Going through the material below, please gather all lines with the word "touches" in them.

───

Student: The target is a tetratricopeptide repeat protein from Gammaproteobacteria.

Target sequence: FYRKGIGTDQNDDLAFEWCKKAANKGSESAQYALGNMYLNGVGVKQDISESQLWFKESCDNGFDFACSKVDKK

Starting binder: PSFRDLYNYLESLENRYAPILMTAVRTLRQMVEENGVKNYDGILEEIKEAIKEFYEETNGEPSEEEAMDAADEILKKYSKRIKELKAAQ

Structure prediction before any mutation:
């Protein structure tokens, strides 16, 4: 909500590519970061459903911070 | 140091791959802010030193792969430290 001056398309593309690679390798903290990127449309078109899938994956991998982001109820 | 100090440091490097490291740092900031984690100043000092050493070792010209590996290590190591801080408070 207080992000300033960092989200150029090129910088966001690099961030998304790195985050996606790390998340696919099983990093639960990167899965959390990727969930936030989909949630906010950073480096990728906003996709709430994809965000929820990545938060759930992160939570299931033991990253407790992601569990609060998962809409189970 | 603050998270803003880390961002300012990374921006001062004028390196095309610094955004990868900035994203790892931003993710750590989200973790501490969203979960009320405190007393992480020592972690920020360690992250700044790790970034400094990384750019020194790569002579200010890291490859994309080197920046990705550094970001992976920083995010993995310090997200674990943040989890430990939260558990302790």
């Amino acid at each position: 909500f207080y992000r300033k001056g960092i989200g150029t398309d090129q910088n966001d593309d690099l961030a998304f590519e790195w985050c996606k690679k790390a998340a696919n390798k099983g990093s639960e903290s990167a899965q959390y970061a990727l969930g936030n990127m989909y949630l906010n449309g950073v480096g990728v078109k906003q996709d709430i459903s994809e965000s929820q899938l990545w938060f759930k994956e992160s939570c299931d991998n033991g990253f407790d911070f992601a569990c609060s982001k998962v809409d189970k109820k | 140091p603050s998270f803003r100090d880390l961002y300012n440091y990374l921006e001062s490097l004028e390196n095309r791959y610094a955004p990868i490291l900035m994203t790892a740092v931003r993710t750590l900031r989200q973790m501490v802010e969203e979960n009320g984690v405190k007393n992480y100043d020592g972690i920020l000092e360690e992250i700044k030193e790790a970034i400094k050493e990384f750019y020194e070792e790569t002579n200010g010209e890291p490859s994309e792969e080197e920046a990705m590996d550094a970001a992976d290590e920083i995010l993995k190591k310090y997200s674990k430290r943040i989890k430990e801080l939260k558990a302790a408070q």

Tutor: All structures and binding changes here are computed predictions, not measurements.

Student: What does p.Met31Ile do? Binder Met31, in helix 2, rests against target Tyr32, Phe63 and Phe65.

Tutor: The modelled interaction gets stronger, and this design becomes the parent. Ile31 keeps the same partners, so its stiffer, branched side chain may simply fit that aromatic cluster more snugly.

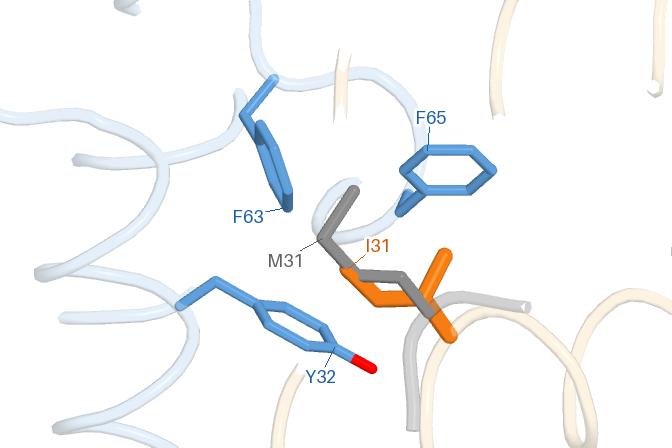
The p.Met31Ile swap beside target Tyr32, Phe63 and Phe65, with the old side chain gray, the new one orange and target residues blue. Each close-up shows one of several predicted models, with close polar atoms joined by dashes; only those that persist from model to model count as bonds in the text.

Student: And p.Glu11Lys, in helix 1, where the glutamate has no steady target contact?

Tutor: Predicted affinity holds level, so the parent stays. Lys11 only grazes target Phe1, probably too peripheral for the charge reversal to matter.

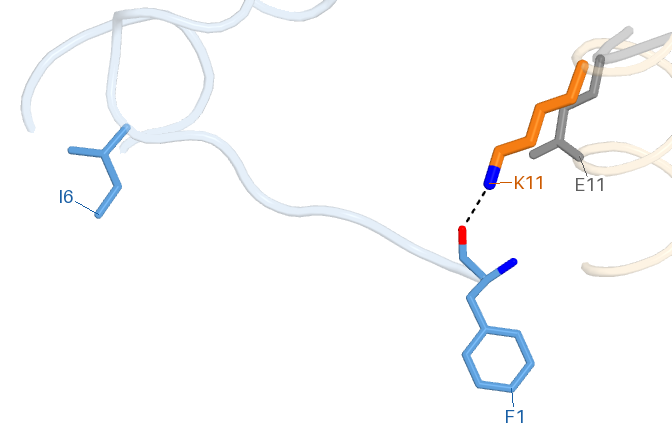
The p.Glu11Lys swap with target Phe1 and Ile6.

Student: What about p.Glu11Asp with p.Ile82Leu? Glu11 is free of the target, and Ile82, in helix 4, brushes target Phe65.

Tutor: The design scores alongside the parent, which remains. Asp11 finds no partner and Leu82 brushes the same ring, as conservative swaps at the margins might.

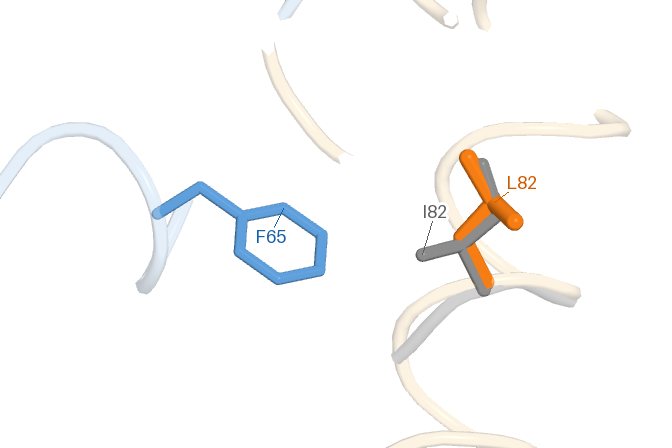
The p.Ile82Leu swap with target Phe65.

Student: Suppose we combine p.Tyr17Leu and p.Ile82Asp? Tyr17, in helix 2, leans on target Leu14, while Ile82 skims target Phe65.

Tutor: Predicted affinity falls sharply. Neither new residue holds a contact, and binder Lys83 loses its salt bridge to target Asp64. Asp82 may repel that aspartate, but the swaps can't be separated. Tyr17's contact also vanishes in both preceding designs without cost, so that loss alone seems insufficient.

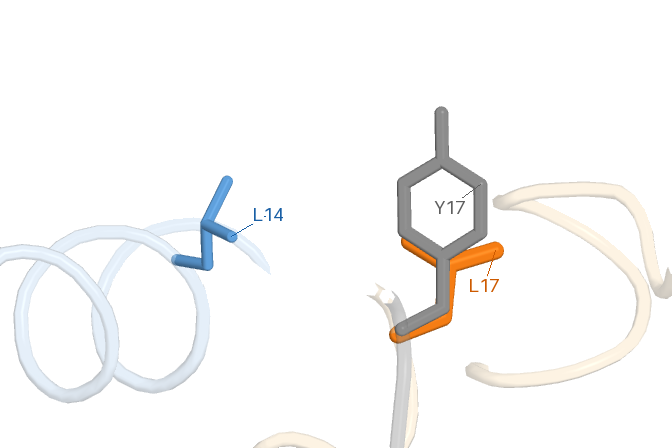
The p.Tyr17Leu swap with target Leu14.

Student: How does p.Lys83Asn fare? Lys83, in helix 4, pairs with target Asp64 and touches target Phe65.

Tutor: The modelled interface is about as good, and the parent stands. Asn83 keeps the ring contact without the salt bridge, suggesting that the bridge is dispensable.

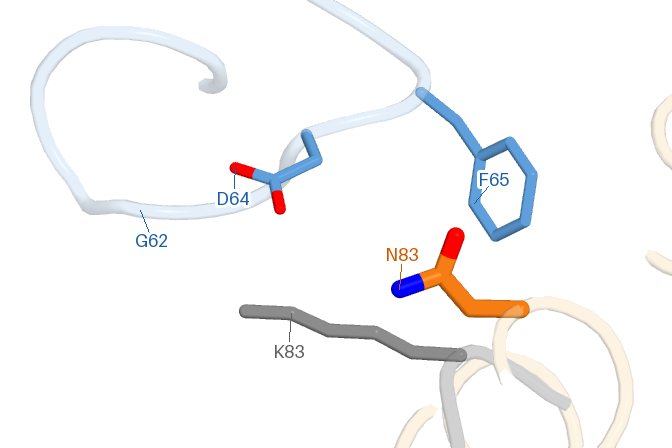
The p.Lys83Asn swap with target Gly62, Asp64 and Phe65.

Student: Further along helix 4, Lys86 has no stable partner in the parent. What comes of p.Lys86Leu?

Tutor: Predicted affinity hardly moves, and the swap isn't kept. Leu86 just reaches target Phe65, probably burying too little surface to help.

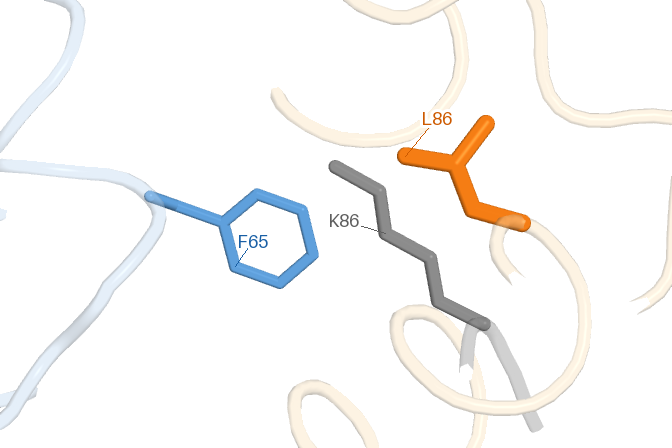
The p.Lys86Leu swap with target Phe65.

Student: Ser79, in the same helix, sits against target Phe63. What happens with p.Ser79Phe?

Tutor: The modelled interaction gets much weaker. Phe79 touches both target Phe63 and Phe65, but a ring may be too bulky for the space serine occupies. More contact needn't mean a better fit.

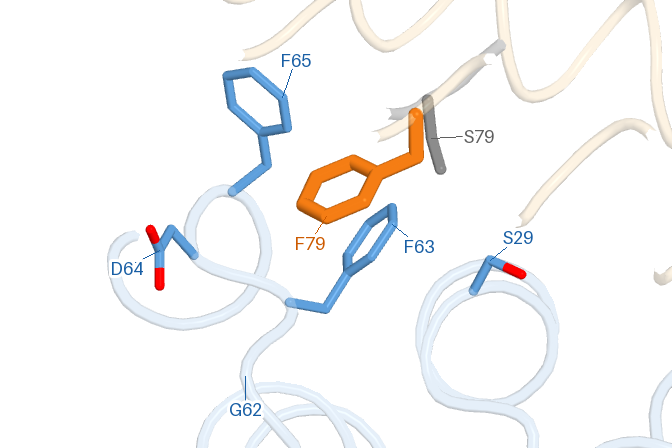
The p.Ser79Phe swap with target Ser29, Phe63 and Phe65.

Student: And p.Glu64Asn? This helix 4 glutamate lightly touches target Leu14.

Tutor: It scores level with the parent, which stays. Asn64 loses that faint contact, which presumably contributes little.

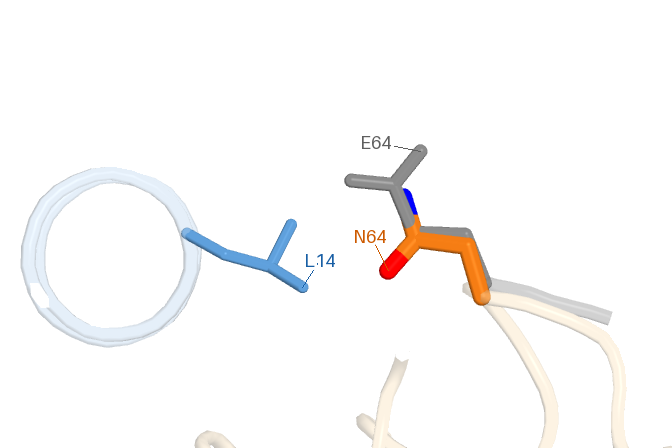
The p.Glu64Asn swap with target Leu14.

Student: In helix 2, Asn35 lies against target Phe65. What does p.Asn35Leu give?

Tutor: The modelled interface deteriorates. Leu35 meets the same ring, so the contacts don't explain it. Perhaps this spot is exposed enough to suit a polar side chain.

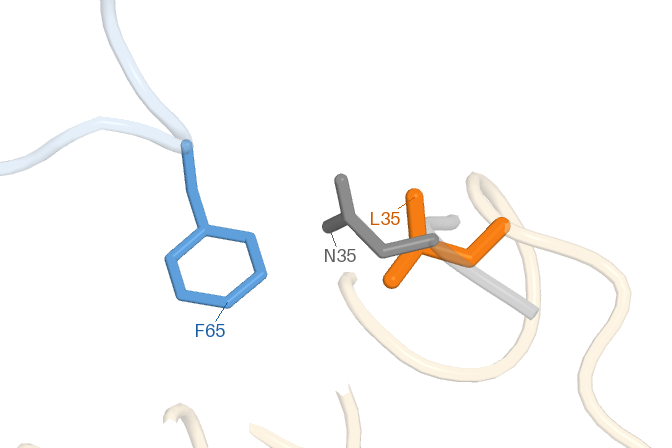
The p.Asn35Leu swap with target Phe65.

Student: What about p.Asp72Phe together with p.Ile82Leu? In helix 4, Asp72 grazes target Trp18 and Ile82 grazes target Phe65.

───

→ **Result for this exercise**:
Student: How does p.Lys83Asn fare? Lys83, in helix 4, pairs with target Asp64 and touches target Phe65.
Tutor: The modelled interaction gets much weaker. Phe79 touches both target Phe63 and Phe65, but a ring may be too bulky for the space serine occupies. More contact needn't mean a better fit.
Student: And p.Glu64Asn? This helix 4 glutamate lightly touches target Leu14.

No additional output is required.